A time-worn corporate technique for dishonestly manipulating public opinion is to create what are called in the world of public relations, industry-funded organizations and front groups. The indispensable site SourceWatch.org spells it out like this:
"An industry-funded organization receives funding from a company or industry and often acts as a mouthpiece for views that serve the industry's economic interests … Industry-funded organizations come in many shapes and sizes … trade associations, think tanks, nonprofit advocacy groups and media outlets. Some of these organizations serve as 'third parties' for public relations campaigns. The third party technique has been defined by one PR executive as 'putting your words in someone else's mouth.'"

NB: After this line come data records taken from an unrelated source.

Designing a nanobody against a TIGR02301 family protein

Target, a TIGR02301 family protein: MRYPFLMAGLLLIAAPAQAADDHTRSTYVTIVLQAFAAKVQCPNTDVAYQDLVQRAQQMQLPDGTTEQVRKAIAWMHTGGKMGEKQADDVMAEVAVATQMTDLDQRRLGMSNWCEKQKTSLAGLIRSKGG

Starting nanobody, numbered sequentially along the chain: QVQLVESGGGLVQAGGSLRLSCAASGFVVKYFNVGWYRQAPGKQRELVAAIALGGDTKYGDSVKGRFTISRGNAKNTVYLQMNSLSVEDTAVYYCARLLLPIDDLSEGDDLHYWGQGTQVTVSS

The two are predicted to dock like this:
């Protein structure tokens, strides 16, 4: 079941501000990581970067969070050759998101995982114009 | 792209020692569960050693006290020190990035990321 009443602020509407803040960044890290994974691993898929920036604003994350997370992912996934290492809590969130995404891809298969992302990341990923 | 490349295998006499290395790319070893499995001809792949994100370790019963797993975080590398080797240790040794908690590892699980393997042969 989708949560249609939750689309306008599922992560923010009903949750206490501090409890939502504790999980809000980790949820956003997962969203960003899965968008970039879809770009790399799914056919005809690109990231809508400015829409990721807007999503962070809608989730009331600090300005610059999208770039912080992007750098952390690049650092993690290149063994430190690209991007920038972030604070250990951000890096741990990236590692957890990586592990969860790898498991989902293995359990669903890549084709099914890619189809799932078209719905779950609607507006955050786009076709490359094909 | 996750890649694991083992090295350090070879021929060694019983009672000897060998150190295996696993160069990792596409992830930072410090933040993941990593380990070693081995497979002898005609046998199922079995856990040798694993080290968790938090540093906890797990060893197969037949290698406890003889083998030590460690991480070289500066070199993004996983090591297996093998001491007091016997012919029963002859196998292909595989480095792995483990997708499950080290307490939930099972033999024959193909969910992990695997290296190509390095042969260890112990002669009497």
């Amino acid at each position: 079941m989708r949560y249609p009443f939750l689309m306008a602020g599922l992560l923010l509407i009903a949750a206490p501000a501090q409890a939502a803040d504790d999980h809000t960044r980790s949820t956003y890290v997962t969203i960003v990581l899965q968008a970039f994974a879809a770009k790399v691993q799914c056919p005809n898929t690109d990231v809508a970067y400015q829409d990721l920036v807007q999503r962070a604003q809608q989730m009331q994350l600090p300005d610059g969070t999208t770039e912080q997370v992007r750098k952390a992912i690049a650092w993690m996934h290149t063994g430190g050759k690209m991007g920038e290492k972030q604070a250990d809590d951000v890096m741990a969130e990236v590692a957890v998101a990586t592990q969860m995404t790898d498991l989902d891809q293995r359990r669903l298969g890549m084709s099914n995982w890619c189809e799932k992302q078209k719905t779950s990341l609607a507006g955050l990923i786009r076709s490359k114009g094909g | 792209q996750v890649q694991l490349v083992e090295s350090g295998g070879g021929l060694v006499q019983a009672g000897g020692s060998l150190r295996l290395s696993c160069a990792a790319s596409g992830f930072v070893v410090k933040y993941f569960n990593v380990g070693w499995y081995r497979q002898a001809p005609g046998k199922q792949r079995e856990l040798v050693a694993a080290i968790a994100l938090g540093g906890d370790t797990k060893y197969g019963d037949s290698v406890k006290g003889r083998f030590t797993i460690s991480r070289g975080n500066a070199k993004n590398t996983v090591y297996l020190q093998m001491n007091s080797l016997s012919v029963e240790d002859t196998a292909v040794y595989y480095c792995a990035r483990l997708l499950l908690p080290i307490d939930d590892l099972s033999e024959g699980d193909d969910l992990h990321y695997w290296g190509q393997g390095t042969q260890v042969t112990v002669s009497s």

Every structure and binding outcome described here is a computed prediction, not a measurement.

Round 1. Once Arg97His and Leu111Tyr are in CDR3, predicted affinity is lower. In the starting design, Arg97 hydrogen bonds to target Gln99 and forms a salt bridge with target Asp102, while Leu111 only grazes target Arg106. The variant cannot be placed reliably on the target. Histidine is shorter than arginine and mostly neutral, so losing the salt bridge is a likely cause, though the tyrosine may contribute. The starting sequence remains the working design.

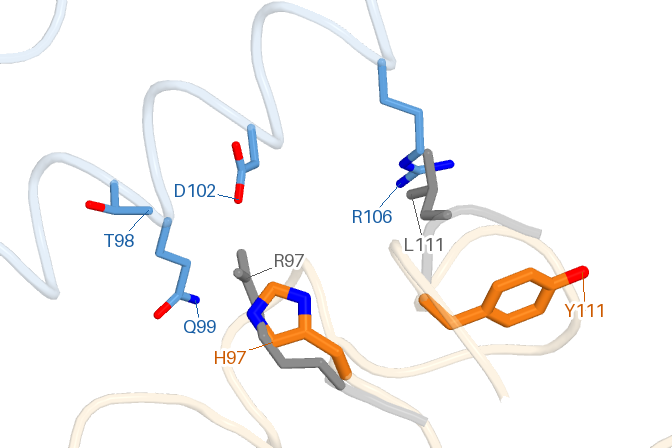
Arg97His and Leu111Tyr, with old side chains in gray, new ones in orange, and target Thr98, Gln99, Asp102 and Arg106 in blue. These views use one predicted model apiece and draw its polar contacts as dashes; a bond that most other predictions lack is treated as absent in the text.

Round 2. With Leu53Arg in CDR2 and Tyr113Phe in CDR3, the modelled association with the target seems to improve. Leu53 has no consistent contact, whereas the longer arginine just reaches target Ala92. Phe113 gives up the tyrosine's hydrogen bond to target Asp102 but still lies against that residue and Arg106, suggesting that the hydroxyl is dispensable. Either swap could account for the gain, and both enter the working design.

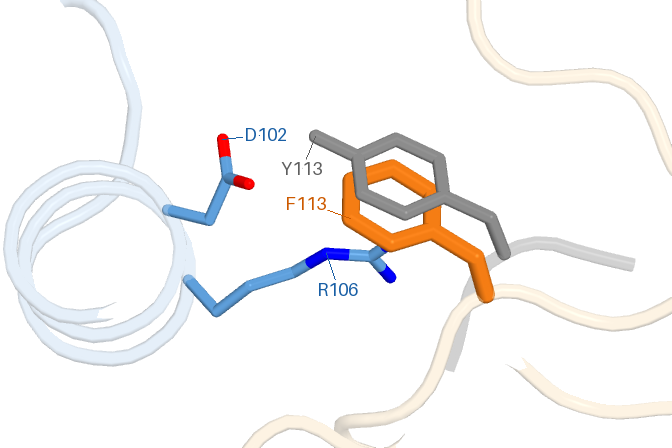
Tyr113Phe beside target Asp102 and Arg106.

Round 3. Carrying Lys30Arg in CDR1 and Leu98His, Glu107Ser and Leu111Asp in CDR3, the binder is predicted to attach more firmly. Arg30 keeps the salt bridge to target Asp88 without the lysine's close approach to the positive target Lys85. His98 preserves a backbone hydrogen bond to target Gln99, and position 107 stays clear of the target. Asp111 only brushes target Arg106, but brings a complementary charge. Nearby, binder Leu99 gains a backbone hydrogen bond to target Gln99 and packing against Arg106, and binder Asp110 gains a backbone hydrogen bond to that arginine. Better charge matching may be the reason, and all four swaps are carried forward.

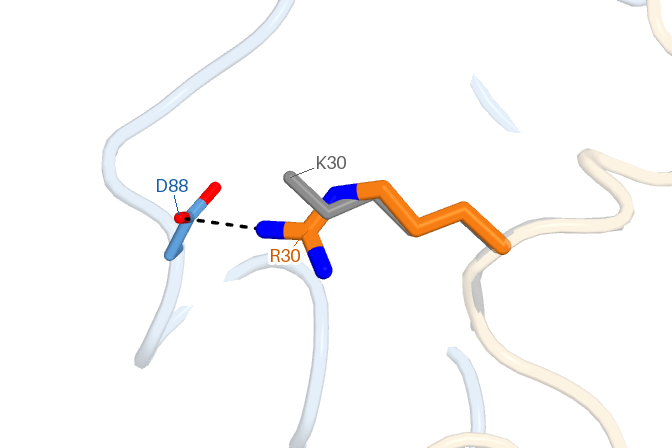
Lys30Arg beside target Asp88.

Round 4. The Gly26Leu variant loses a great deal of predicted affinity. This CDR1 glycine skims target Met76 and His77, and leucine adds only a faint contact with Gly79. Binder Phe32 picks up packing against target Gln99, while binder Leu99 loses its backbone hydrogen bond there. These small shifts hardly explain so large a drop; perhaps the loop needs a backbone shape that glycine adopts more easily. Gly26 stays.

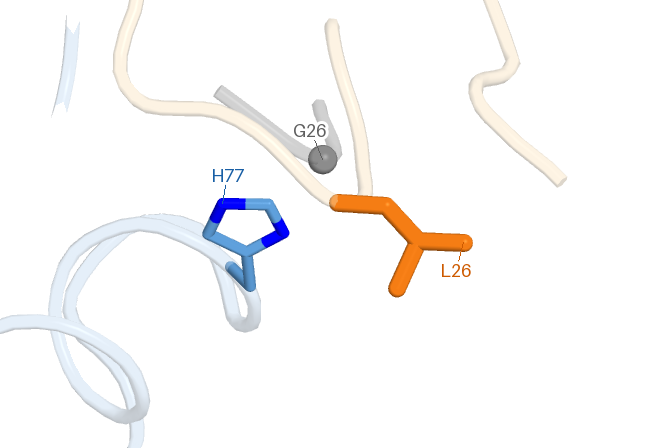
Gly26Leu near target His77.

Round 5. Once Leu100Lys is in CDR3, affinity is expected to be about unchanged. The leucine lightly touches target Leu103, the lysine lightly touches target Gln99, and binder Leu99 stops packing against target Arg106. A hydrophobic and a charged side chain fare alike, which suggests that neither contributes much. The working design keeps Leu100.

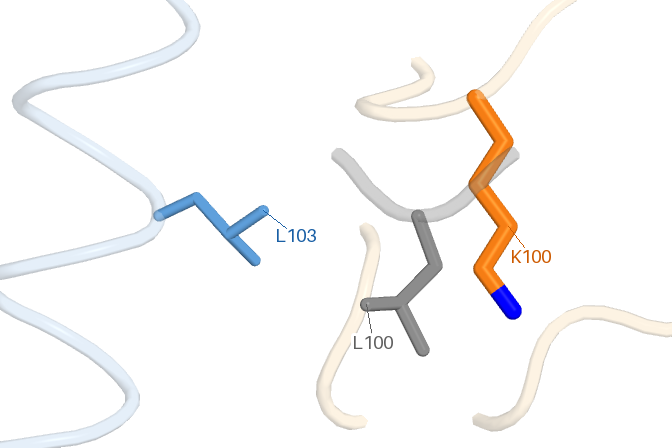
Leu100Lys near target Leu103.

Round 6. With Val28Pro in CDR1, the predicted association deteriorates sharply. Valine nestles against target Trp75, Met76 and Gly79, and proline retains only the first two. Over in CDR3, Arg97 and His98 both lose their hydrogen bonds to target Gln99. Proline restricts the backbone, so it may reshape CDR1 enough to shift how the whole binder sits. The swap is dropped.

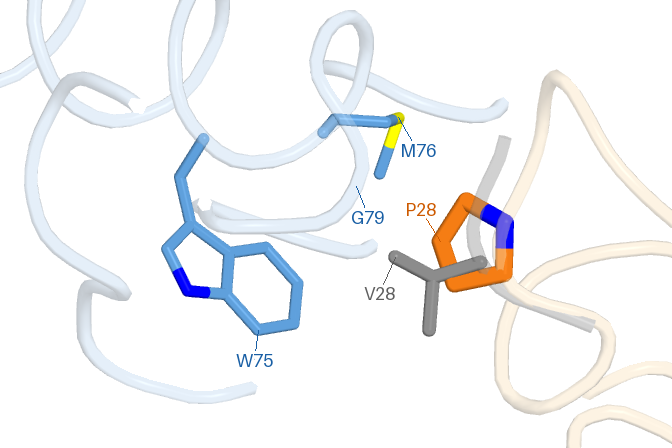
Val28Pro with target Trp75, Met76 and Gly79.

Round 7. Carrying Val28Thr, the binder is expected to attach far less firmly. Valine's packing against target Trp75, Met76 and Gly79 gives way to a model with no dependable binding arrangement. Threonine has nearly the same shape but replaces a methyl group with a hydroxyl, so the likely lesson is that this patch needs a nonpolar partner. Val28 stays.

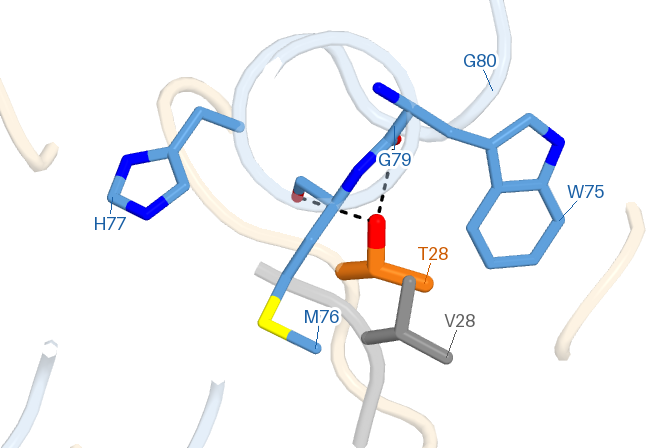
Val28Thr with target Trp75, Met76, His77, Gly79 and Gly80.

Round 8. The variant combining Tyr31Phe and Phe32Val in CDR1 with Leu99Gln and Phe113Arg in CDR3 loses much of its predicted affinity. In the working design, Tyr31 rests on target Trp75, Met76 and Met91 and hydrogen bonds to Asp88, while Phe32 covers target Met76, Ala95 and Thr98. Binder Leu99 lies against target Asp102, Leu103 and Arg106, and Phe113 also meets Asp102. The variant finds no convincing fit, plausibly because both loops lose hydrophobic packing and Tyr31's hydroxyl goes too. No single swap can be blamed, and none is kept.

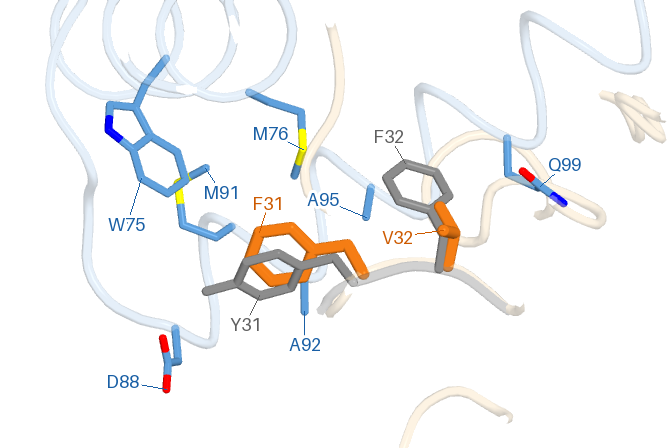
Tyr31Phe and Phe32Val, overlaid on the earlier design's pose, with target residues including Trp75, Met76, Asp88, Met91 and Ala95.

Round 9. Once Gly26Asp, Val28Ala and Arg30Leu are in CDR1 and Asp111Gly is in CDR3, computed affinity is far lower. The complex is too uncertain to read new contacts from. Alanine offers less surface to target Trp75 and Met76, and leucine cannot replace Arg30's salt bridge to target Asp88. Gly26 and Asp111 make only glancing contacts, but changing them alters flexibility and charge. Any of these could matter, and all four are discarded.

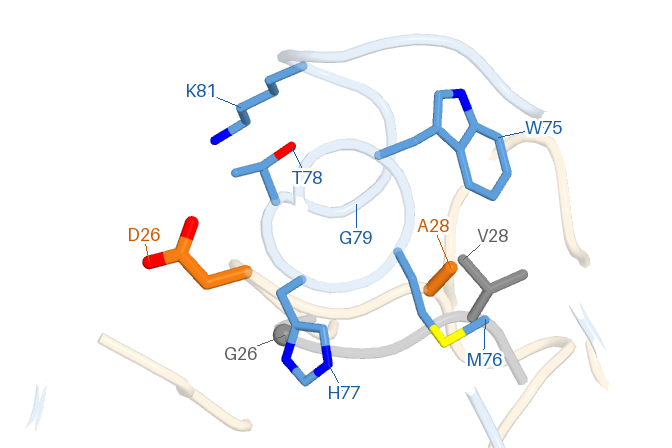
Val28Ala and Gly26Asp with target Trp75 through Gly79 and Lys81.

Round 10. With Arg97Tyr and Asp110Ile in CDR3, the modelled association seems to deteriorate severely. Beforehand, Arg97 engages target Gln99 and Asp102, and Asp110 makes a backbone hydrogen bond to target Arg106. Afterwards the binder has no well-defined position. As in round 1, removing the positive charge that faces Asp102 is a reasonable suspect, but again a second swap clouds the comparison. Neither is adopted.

"A front group … purports to represent one agenda while in reality it serves some other party or interest whose sponsorship is hidden or rarely mentioned. The front group is perhaps the most easily recognized use of the third-party technique. For example, the Center for Consumer Freedom (CCF) claims that its mission is to defend the rights of consumers to choose to eat, drink and smoke as they please. In reality, CCF is a front group for the tobacco, restaurant and alcoholic beverage industries, which provide all or most of its funding …"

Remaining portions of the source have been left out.